= Clark Kimberling =

American mathematician (born 1942)

Clark Kimberling (born November 7, 1942, in Hinsdale, Illinois) is a mathematician, musician, and composer. He has been a mathematics professor since 1970 at the University of Evansville. His research interests include triangle centers, integer sequences, and hymnology.

Kimberling received his PhD in mathematics in 1970 from the Illinois Institute of Technology, under the supervision of Abe Sklar. Since at least 1994, he has maintained a list of triangle centers and their properties. In its current on-line form, the Encyclopedia of Triangle Centers, this list comprises tens of thousands of entries.

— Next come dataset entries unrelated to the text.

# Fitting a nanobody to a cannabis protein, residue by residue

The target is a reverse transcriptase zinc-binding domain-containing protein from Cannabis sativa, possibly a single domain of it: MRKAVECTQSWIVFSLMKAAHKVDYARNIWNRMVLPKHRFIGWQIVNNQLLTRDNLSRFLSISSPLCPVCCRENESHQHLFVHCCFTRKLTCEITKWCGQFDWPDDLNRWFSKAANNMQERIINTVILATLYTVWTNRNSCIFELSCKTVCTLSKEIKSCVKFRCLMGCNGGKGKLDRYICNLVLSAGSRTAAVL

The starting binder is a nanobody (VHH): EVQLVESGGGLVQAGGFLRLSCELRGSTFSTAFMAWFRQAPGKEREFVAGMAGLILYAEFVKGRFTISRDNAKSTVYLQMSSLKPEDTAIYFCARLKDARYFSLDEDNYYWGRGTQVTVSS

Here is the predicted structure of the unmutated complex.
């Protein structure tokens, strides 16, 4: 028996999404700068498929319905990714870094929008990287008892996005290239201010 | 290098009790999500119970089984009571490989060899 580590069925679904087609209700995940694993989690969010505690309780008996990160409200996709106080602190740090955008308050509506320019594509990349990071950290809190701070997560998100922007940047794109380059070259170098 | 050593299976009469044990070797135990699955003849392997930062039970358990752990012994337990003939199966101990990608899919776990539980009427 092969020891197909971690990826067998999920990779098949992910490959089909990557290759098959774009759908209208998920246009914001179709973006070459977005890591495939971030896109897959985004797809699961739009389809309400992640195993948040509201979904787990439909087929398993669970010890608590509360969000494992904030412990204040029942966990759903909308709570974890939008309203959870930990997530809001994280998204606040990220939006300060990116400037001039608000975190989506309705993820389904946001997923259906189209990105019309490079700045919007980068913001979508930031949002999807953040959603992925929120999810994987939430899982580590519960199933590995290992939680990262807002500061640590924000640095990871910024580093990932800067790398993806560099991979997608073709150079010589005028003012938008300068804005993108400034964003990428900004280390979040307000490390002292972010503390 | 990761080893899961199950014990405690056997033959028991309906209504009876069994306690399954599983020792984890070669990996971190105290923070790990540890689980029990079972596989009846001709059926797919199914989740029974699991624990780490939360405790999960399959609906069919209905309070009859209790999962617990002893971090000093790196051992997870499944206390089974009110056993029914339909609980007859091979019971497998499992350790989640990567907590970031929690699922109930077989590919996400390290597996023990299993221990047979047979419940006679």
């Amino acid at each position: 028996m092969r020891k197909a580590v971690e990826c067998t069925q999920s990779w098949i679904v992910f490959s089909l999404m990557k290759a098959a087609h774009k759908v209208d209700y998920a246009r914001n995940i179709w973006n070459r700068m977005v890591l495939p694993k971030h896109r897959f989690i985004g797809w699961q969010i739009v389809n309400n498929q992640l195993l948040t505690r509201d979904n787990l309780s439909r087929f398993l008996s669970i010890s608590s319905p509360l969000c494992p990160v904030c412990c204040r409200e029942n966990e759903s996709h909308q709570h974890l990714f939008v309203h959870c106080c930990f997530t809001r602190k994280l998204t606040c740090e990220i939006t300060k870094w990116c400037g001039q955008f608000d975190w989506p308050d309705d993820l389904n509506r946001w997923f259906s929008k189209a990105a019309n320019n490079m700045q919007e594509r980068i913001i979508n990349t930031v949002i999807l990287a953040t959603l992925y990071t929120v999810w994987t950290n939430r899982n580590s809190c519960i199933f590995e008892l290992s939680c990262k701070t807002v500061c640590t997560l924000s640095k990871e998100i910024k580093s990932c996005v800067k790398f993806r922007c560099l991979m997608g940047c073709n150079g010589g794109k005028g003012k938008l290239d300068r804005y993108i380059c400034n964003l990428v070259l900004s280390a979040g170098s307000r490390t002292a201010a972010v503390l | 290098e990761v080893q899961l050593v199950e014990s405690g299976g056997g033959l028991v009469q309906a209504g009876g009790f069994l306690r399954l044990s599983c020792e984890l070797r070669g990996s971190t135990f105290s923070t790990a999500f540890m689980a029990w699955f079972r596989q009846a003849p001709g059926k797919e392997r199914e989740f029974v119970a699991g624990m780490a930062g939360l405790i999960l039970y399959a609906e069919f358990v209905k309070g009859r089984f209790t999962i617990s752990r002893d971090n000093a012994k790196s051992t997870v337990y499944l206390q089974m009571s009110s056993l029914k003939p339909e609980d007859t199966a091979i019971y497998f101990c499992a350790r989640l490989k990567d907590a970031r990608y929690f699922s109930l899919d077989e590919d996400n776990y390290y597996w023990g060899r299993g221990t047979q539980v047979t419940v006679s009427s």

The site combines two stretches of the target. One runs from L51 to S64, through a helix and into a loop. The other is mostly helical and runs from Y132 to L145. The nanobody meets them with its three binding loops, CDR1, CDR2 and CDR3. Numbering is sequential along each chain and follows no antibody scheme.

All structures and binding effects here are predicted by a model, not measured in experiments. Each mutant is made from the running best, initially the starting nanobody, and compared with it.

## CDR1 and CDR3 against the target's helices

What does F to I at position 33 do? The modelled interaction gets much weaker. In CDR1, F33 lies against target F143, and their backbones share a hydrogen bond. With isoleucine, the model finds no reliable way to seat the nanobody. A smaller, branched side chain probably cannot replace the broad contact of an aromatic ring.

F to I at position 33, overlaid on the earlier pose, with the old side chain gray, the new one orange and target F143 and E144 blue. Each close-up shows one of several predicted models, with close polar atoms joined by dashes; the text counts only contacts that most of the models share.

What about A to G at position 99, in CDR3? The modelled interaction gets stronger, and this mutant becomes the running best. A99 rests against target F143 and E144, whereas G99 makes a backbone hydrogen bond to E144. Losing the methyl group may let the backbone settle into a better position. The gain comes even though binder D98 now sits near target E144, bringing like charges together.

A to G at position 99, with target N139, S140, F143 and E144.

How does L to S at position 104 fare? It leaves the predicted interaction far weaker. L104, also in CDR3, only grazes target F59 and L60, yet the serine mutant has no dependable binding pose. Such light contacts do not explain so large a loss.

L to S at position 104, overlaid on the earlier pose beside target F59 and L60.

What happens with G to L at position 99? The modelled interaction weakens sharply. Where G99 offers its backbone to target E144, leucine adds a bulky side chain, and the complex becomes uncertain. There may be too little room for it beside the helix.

He has contributed to The Hymn, the journal of the Hymn Society in the United States and Canada; and in the Canterbury Dictionary of Hymnology.

==Kimberling's golden triangle==

Example of a triangle that has angles in golden ratio (Phi to 1).

Robert C. Schoen has defined a "golden triangle" as a triangle with two of its sides in the golden ratio. Kimberling has proposed that Schoen's definition of golden triangle be extended to include triangles which have angles that are in the golden ratio. Kimberling has described a "doubly golden triangle" which has two sides that are in golden ratio and which also has two angles that are in golden ratio.